I guess it's human nature to only want to cut back on the salt and red meat -- after one has been diagnosed with hypertension. Or take vitamins and drink more fresh juice after being sick.
And that's reflected in the findings of this survey, of about 50 companies: enterprises that were publically breached spend more to develop secure code than those that have not been breached. Or, at least those that weren't required, by the threat of a big regulatory hammer, to publicly disclose the breach.
This shows than any evangelists within organizations fighting to improve the security of applications before they're shipped, or deployed, are fighting an uphill battle against human nature. That is: why fix or focus on something that isn't broken, or causing problems today?
Problem is this: more often than not, software is shipped, or sent onto production Web servers, when it's broken. And by broken, I mean loose enough to enable someone sitting in a café in Kazakhstan to pwn the app, and then most probably the server.
The challenge is people can't see broken, or shoddily written software. At least not if it runs without crashing (too often), they can't see the holes (buffer overflows, etc.) that make the application a sieve to attack.
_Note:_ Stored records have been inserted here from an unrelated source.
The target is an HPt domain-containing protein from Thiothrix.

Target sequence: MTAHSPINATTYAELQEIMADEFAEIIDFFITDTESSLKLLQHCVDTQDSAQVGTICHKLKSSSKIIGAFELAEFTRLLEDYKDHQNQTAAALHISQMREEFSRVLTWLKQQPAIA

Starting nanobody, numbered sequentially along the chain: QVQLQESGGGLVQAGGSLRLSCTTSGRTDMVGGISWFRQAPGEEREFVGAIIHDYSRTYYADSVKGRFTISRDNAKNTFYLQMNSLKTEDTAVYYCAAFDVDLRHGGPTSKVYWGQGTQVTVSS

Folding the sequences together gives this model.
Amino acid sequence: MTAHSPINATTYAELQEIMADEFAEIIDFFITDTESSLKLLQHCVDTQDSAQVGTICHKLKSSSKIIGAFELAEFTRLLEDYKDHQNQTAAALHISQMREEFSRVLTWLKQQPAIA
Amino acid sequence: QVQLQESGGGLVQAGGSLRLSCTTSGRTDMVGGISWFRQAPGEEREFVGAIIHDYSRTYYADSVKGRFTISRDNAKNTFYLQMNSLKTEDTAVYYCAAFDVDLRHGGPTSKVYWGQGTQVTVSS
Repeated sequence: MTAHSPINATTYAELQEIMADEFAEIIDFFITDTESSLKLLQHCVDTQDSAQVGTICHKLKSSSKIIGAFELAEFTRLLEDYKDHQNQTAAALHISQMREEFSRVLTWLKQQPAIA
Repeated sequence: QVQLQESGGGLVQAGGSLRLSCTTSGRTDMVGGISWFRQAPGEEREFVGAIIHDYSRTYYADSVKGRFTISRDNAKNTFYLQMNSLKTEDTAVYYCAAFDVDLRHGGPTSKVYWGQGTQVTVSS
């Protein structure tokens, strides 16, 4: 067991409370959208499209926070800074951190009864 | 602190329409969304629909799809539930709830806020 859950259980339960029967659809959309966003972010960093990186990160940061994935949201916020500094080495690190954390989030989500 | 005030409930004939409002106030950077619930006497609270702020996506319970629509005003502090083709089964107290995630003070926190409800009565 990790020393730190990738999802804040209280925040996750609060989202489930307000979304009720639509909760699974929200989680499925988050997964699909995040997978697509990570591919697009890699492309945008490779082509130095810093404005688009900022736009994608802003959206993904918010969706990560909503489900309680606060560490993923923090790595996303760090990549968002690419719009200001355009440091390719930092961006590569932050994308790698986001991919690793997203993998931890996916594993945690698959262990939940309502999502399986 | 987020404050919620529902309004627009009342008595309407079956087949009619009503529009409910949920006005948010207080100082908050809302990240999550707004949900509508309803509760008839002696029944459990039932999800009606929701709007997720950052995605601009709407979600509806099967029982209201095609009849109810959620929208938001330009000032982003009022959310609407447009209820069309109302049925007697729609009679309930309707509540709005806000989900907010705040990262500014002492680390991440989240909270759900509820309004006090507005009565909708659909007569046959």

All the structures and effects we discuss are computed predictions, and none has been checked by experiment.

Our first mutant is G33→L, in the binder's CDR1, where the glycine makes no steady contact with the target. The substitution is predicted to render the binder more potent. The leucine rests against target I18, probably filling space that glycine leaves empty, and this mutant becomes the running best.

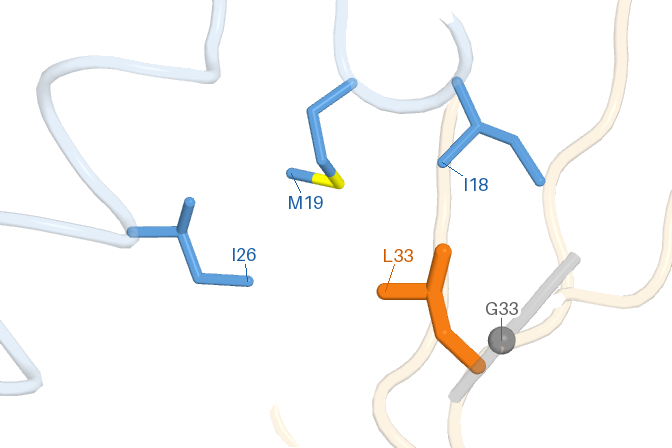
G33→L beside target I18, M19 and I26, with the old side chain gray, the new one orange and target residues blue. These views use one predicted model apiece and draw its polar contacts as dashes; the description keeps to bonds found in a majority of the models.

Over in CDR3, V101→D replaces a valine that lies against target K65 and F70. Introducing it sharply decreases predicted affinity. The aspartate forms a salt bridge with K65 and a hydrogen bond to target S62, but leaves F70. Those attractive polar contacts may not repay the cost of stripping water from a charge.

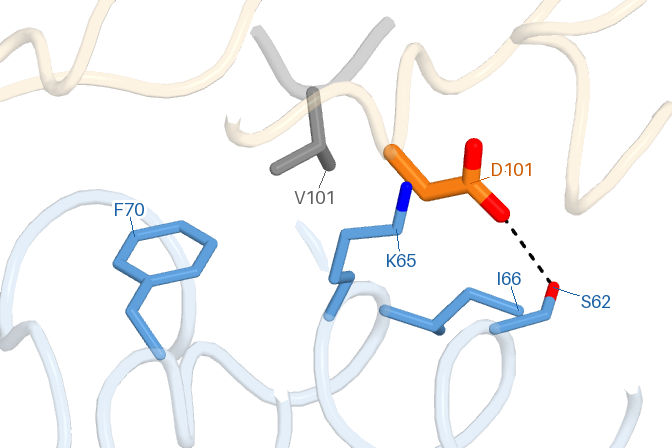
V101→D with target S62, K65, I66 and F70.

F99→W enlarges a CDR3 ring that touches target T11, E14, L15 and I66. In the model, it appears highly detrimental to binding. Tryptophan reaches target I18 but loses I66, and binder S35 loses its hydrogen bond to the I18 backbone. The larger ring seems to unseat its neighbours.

The good news in the survey is that 61 percent of those surveyed report that they have independent third-parties review their Web application code before it goes to production.
That percentage, based on my own reporting and interviews, strikes me as way high. But it is a survey of only about 50 companies.
In any event, it's good news. And shows some steps in the right direction. With the daily grind of data breaches and software vulnerability announcements -- I'll take it.